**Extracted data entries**
====

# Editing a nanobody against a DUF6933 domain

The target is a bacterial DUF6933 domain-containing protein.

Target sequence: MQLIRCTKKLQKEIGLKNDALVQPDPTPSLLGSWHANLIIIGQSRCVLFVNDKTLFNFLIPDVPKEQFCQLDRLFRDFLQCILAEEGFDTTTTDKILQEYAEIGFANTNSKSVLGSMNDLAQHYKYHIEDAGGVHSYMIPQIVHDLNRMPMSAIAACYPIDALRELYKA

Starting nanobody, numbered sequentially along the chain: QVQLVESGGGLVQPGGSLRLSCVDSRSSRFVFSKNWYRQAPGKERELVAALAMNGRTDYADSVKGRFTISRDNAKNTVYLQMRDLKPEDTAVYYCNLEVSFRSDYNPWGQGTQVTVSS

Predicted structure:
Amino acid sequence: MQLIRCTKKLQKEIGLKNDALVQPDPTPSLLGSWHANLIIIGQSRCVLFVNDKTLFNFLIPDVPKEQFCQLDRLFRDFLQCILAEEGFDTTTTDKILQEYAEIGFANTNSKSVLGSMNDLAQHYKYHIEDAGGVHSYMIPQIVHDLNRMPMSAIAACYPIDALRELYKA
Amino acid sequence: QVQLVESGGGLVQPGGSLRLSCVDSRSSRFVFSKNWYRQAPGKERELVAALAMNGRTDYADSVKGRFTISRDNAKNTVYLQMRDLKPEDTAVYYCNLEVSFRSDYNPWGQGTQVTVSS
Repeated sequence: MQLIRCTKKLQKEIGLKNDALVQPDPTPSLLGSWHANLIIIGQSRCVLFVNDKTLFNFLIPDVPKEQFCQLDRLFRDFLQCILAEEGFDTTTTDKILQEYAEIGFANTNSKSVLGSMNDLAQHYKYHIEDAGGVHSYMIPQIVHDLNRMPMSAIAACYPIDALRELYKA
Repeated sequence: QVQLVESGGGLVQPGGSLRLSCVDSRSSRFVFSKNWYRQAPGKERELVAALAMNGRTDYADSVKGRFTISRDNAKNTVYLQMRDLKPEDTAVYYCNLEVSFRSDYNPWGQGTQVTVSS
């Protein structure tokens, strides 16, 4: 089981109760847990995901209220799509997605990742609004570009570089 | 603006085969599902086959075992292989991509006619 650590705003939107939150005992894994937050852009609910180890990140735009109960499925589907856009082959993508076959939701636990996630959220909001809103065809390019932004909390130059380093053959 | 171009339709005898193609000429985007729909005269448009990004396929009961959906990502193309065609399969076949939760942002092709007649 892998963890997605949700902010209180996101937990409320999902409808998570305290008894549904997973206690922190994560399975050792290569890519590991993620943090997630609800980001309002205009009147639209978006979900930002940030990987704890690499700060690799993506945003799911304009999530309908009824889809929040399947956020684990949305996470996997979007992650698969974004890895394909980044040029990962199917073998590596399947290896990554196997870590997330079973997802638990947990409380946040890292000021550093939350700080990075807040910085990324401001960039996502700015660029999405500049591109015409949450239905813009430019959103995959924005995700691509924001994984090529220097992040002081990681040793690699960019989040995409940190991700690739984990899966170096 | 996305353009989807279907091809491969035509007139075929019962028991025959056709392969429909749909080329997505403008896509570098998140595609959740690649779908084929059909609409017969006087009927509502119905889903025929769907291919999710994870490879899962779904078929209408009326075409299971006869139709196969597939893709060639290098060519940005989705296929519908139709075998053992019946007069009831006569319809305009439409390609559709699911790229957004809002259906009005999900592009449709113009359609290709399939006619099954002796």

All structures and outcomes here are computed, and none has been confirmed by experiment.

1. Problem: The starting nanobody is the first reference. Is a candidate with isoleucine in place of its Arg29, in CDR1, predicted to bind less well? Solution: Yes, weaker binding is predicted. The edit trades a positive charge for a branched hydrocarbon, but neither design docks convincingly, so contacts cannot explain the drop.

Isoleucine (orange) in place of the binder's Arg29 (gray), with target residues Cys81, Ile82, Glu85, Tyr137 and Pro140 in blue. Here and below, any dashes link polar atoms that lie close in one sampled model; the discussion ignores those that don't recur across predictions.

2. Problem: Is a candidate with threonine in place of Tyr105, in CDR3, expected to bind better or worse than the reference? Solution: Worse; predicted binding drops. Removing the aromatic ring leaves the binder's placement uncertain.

====

**ASSIGNMENT**
Locate "Isoleucine (orange) in" in the data above. Then repeat, exactly, its line and each line after it through the last, adding nothing.

**EXERCISE RESULT**
Isoleucine (orange) in place of the binder's Arg29 (gray), with target residues Cys81, Ile82, Glu85, Tyr137 and Pro140 in blue. Here and below, any dashes link polar atoms that lie close in one sampled model; the discussion ignores those that don't recur across predictions.

2. Problem: Is a candidate with threonine in place of Tyr105, in CDR3, expected to bind better or worse than the reference? Solution: Worse; predicted binding drops. Removing the aromatic ring leaves the binder's placement uncertain.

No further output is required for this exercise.